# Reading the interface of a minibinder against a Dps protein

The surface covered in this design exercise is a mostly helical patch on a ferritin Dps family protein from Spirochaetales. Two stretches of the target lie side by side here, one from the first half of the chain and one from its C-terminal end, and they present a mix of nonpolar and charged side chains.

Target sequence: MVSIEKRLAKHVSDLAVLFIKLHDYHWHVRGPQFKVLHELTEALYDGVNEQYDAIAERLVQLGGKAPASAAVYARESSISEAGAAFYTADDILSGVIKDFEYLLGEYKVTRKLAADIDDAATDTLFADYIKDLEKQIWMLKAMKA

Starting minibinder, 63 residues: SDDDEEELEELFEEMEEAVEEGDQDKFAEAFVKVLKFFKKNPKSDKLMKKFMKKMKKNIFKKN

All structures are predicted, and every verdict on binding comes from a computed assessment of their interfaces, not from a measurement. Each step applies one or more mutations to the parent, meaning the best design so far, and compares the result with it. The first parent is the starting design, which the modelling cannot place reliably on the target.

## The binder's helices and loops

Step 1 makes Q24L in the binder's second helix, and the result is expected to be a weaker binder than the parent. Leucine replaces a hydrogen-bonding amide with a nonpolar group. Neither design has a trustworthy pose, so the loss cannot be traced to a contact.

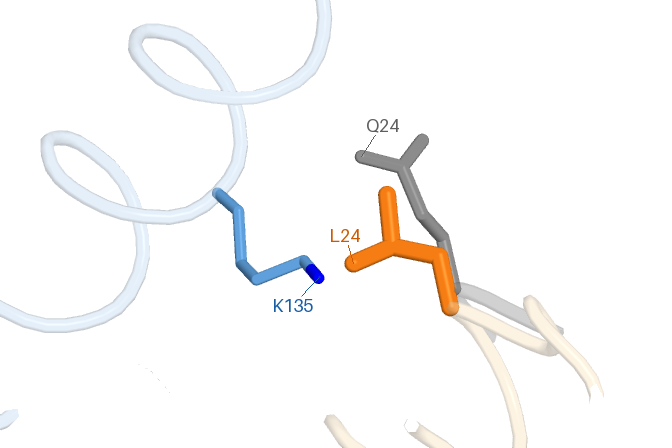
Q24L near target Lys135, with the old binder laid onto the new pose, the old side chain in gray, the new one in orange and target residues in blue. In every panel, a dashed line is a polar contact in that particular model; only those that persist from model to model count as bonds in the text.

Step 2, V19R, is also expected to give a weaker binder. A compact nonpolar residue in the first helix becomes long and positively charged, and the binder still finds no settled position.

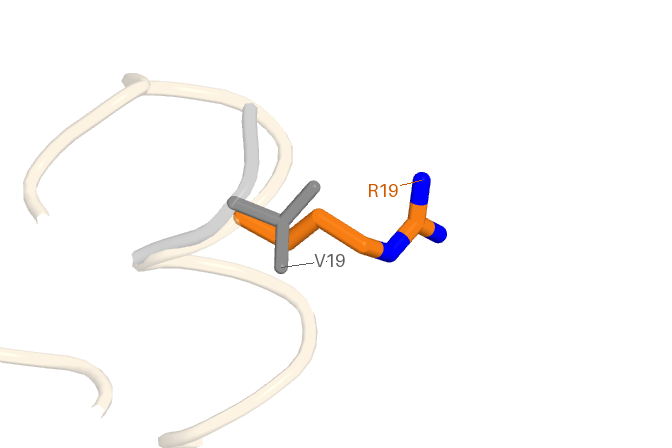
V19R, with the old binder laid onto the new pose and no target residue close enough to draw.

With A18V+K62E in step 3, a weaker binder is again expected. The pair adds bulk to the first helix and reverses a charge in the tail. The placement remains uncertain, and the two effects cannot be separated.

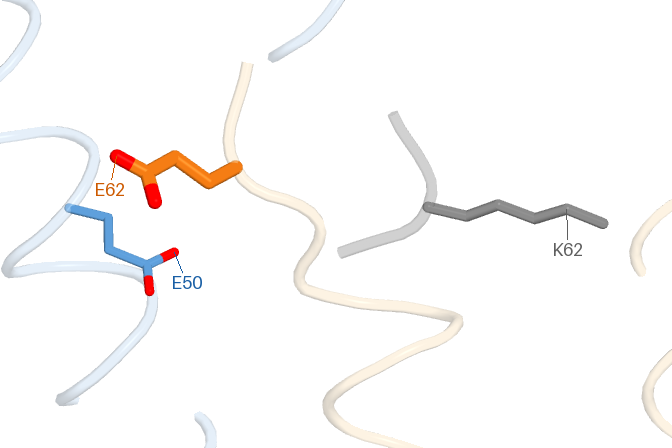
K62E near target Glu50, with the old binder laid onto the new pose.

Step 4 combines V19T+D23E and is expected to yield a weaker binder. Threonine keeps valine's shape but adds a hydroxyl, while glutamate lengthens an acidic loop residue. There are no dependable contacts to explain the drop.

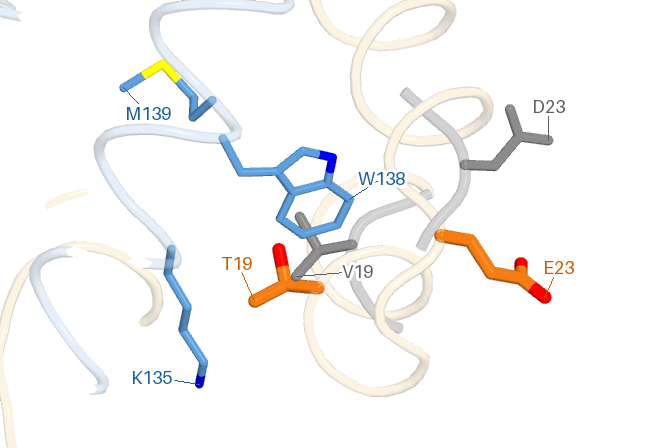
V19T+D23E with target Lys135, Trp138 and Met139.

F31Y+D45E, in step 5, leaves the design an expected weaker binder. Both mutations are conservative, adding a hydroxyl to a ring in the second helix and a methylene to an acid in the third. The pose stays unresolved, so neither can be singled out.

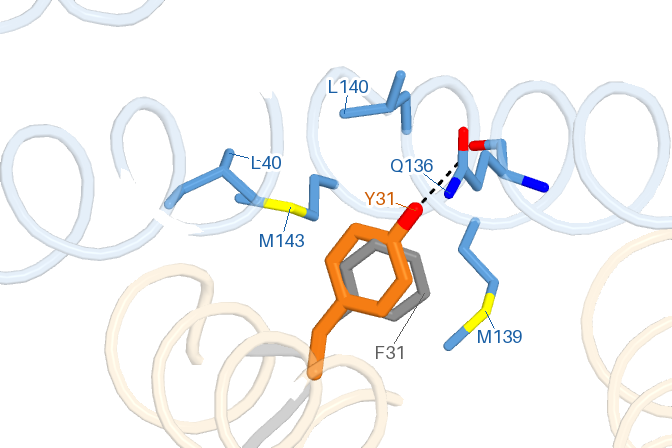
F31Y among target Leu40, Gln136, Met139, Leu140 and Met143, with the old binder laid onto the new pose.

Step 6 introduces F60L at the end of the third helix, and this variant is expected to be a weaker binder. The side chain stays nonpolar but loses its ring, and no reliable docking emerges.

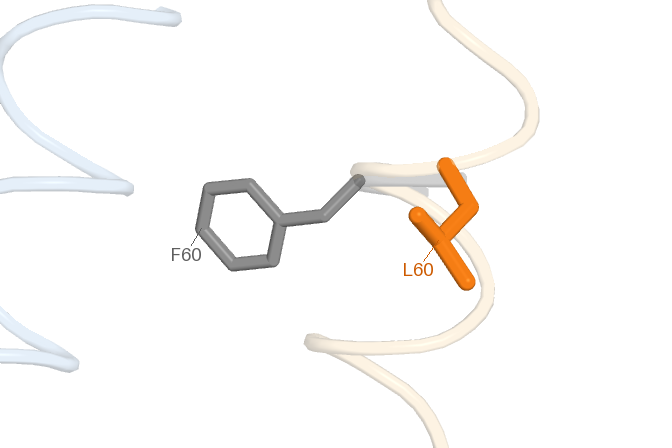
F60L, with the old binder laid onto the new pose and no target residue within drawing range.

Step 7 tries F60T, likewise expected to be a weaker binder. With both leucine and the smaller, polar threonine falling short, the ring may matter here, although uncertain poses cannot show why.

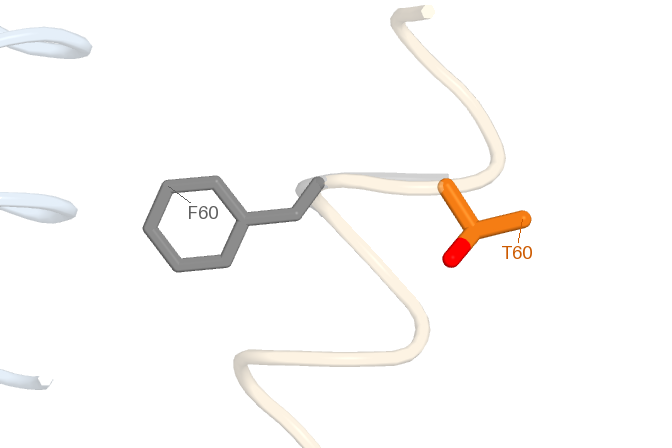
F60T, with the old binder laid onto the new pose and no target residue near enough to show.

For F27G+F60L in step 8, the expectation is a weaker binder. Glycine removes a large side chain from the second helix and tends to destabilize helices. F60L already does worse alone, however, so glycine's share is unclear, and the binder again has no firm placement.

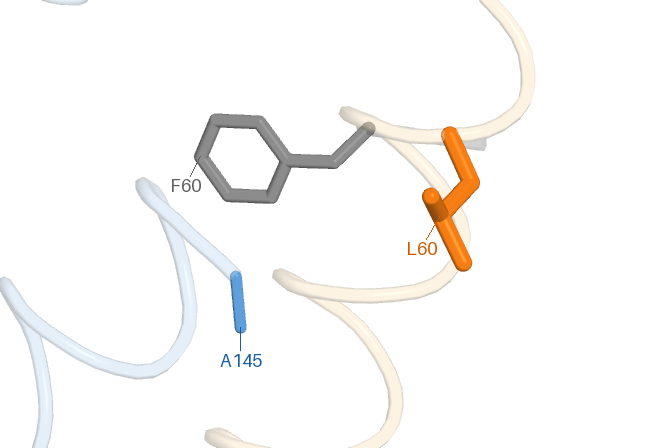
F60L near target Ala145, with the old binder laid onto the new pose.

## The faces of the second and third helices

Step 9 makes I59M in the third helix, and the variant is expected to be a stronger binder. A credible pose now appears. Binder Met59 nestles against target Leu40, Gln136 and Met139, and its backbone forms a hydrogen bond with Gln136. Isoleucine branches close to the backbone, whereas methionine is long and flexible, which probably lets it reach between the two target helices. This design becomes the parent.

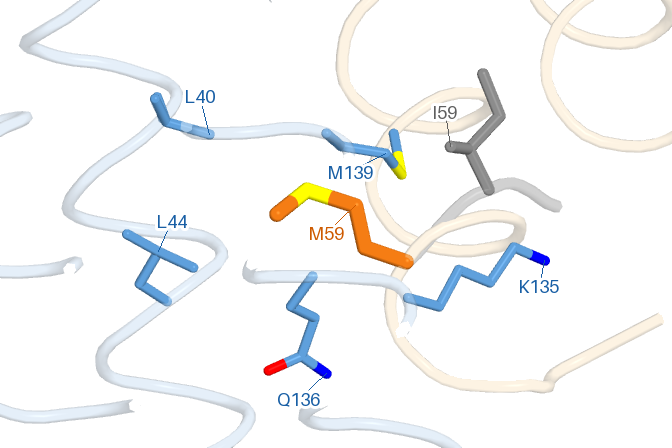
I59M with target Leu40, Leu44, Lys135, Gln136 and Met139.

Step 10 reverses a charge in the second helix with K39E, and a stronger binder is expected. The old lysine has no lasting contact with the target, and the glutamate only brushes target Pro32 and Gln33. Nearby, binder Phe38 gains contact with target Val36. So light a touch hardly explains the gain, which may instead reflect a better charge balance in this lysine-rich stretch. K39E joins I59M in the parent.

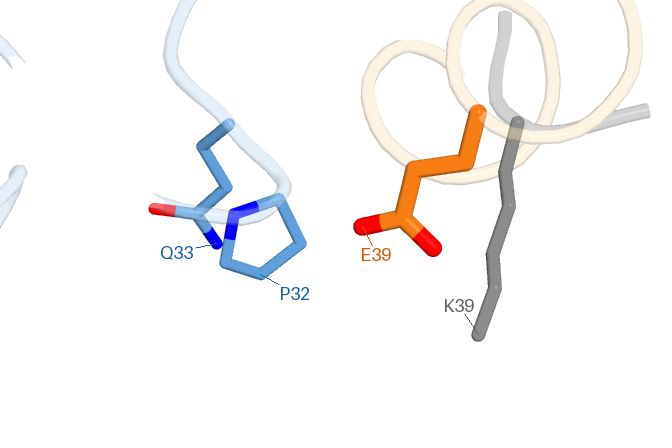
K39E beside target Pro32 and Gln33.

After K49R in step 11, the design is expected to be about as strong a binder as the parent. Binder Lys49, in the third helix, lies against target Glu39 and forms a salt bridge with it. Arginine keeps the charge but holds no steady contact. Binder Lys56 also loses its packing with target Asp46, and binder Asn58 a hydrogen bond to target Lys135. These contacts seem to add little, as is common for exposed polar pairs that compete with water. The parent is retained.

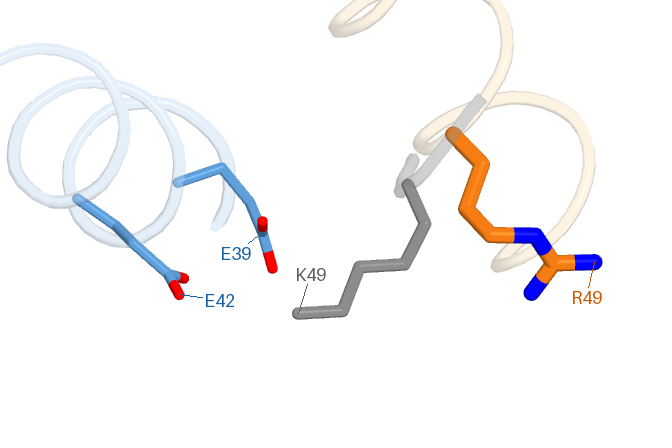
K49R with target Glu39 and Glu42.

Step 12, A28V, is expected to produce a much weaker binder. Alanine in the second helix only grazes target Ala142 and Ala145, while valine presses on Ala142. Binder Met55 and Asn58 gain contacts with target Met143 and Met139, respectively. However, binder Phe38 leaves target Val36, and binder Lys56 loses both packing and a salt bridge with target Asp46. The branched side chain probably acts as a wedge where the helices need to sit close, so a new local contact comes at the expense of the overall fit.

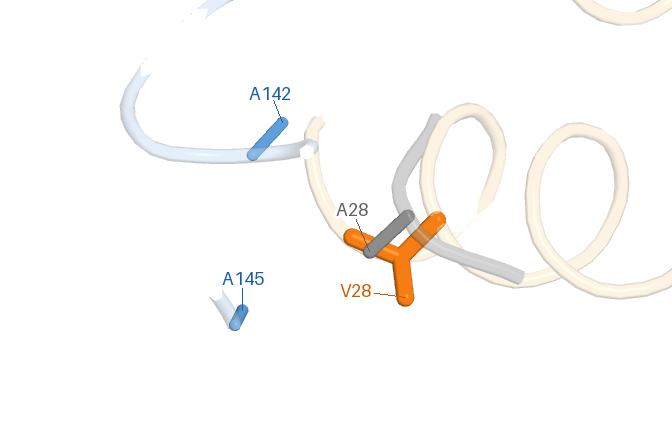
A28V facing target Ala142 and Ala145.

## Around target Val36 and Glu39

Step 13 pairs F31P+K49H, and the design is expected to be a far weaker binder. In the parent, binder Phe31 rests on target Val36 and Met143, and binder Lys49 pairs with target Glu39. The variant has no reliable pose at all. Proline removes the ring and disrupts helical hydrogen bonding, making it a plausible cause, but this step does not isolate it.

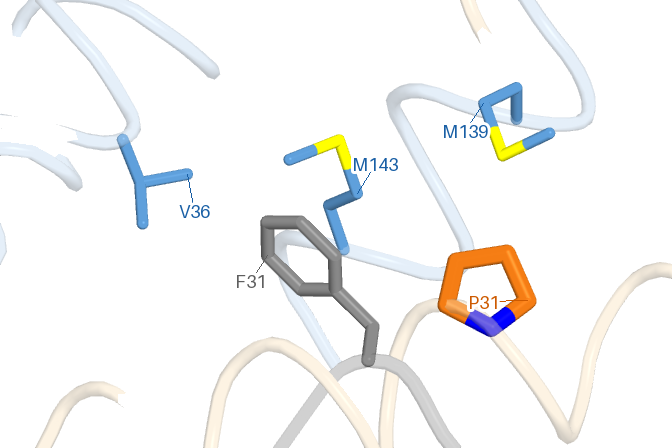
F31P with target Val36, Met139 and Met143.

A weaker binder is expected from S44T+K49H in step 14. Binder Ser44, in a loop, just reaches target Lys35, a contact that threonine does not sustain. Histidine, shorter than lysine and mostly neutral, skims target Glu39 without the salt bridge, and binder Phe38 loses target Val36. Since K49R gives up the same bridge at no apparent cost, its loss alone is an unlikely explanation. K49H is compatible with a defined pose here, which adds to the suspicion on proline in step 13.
+ + + +
» What needs to be done
Copy verbatim, from the listing above, each line from the one containing "## The binder's helices and loops" down to the one containing "Step 1 makes", inclusive.

» Exercise answer
## The binder's helices and loops

Step 1 makes Q24L in the binder's second helix, and the result is expected to be a weaker binder than the parent. Leucine replaces a hydrogen-bonding amide with a nonpolar group. Neither design has a trustworthy pose, so the loss cannot be traced to a contact.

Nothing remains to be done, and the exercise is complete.